私が生まれた一族は、当時、大卒が誰もいないような家でした。たとえば正月に集まっても、受験の話が出たことなどありません。ところが私が小学生のとき、祖母が亡くなり、多少の遺産が入ったんです。親戚のなかに中学受験を志した子が出てきたこともあって、家のなかでも「うちもやってみようか」という空気があったと思います。
私は小6になりたての4月に江東区にある地元進学塾に入塾することになりました。入塾試験のとき、「満点じゃないか」と好感触だった算数は、まさかの100点満点中8点。非常に驚いたのを覚えています。
要するに、中学受験の土台が何もない状態で受けて、惨めな結果だったわけです。
──それでも千葉御三家の一角・市川学園に合格された。
確かに合格しました。けれども、私はいわゆる神童ではまったくなく、むしろ凡才です。だから睡眠不足も厭わずに勉強をしました。小学生の生活としてはひどいと思います。
夜中まで勉強して、眠くなったらすることは3つです。熱くて濃い緑茶を飲む、辛口ミントガムを噛む、そして包丁を研ぐ(笑)。包丁は、父親に「気持ち悪いから深夜に研ぐのはやめろ」と言われる始末でした。

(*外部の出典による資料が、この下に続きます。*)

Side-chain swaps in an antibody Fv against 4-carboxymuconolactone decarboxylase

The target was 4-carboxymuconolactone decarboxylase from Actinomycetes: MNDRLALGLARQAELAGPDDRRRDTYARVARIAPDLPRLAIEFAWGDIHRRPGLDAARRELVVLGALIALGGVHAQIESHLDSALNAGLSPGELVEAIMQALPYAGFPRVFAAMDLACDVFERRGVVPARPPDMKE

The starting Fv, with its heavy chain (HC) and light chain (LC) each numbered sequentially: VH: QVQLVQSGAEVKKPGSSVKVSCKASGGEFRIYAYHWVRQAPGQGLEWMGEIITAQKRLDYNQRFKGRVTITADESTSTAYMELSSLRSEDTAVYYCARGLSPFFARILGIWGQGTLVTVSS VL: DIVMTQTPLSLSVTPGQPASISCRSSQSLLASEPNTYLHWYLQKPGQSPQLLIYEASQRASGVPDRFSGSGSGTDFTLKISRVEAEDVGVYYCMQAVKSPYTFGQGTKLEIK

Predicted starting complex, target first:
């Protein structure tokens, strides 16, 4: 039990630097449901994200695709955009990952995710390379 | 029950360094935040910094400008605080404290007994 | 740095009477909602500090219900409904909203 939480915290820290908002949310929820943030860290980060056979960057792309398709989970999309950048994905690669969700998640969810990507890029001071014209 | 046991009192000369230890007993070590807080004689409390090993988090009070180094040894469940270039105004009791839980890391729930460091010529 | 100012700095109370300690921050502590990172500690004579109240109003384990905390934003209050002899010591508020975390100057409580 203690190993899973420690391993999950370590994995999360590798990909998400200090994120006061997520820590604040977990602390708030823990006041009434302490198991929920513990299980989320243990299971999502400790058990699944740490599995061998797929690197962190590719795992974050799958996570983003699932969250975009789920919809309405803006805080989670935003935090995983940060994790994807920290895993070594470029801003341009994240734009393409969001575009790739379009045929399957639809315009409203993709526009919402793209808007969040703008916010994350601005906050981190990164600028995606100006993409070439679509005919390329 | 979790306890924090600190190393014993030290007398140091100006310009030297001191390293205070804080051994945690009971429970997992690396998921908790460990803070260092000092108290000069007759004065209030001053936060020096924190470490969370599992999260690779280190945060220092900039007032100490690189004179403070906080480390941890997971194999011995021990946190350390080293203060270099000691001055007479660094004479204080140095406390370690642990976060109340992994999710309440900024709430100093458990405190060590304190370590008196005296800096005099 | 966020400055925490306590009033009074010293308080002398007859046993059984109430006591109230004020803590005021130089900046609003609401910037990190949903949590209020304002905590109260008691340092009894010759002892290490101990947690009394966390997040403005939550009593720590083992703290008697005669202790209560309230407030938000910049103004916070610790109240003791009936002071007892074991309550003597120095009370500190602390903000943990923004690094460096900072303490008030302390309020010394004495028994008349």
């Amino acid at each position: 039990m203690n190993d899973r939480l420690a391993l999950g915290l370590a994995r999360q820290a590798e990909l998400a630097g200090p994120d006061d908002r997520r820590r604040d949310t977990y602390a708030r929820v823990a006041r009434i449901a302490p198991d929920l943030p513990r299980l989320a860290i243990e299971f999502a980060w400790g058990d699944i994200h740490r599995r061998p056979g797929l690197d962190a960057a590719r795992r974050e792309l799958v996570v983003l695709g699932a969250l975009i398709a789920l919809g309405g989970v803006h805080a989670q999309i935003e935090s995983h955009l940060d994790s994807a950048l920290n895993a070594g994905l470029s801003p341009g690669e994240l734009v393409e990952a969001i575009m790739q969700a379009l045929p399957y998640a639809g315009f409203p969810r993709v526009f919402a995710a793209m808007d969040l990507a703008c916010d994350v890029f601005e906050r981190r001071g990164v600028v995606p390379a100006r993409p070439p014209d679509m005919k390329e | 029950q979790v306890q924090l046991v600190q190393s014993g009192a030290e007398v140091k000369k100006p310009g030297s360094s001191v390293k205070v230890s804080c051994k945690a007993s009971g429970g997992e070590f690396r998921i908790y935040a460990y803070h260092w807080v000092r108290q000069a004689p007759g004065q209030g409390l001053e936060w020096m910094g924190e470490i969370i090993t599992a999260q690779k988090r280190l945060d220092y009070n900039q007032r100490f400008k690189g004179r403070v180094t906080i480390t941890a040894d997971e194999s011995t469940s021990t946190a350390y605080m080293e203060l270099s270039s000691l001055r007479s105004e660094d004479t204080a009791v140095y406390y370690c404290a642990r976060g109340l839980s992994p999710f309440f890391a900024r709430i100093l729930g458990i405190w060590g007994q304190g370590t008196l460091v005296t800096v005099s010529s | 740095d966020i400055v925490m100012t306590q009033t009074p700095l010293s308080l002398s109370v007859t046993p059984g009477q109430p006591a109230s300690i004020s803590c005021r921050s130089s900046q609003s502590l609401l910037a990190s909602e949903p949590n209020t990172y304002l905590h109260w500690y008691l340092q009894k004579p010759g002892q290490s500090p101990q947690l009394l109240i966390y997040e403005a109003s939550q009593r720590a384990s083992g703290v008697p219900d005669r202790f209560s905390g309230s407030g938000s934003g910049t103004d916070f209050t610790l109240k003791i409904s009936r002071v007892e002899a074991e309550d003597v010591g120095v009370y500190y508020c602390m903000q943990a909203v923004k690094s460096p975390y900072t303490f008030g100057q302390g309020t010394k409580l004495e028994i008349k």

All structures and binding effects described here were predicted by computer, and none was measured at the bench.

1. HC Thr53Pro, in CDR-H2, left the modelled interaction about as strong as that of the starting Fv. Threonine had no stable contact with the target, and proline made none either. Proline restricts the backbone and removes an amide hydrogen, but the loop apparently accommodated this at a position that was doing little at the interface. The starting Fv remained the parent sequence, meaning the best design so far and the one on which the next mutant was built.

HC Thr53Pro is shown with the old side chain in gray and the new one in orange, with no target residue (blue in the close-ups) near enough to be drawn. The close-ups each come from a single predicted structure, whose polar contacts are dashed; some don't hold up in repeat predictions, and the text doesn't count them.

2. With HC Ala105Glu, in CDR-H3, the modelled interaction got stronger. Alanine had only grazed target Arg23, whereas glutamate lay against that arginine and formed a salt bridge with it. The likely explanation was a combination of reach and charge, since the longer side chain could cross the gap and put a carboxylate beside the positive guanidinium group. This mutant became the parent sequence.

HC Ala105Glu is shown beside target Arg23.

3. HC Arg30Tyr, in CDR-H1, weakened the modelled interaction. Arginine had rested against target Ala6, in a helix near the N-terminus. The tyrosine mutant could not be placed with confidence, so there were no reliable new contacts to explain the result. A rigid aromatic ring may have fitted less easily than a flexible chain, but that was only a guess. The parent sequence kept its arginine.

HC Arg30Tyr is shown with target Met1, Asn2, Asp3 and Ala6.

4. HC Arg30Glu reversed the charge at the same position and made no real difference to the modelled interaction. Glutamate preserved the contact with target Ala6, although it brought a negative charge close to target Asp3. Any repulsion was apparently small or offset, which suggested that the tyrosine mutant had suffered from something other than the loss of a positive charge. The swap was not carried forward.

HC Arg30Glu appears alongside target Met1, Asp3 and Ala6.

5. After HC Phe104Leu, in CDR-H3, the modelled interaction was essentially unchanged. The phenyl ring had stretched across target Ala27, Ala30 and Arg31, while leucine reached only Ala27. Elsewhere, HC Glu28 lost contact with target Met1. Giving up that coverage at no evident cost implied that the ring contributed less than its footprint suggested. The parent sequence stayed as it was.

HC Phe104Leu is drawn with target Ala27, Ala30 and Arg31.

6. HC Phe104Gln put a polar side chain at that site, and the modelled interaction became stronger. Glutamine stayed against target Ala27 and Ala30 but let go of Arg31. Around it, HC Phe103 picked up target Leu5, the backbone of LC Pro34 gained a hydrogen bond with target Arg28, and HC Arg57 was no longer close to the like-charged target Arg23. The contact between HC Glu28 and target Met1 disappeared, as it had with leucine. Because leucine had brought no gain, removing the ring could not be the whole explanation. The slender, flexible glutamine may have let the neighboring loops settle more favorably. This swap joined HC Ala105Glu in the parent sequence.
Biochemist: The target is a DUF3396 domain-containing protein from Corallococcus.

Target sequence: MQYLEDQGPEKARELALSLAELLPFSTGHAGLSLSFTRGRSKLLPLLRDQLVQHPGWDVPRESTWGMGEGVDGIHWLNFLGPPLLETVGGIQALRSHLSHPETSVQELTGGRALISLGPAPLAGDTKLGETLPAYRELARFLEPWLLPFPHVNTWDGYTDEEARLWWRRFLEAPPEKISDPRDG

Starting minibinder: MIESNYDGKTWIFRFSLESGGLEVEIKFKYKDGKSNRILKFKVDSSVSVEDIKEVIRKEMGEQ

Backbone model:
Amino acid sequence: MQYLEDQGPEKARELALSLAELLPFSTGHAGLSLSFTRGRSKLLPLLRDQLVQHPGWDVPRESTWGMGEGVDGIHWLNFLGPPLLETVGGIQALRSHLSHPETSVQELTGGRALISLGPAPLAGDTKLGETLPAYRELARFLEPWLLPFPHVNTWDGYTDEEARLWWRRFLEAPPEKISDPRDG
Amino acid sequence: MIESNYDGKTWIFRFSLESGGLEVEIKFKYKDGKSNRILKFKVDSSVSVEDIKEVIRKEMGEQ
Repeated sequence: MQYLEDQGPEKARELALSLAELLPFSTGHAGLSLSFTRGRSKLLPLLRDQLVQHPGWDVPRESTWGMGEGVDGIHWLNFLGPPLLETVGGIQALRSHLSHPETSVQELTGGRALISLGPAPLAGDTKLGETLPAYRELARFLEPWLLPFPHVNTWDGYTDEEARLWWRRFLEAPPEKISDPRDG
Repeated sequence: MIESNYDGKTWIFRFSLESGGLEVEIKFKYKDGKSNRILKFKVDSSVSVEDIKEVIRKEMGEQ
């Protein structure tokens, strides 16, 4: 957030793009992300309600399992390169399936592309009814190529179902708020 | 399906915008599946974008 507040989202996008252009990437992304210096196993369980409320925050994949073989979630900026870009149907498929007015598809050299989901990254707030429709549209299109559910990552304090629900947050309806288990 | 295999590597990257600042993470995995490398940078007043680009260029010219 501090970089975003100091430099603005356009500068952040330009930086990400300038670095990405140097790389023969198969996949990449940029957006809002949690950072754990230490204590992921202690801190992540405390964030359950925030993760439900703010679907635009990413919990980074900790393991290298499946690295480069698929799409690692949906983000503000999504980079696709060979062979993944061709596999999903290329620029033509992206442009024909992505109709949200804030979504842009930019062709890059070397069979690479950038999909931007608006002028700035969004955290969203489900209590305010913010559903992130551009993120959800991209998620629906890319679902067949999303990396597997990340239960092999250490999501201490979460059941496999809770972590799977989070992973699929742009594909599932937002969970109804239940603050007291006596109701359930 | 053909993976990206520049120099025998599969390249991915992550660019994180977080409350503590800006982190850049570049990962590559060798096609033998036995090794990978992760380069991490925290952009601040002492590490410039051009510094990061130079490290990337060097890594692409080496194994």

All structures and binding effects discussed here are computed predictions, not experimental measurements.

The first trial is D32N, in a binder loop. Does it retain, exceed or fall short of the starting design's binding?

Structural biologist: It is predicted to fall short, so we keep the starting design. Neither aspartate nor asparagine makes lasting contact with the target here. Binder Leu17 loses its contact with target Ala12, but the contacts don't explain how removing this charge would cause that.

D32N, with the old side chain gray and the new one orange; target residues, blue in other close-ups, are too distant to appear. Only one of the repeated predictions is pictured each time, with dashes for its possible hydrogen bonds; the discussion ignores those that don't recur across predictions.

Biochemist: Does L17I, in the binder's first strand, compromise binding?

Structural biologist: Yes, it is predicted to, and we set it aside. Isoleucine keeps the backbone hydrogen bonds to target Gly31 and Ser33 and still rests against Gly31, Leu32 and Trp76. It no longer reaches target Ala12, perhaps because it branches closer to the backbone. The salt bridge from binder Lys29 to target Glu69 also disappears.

1月に市川学園に合格したのちも、2月から始まる都内の早稲田、海城などの名門校を受けましたが、いずれも連敗しました。1月で燃え尽きてしまったんですね。
──結果をどう受け止めましたか。
中学受験が終わった時点で、自分なりに敗因分析をしました。まず圧倒的に時間が足りていませんよね。1989年当時、通常は受験暦の新小5(小学校では4年生の2月)から受験勉強をするのが普通で、新小4から開始したら早いと言われる時代でした。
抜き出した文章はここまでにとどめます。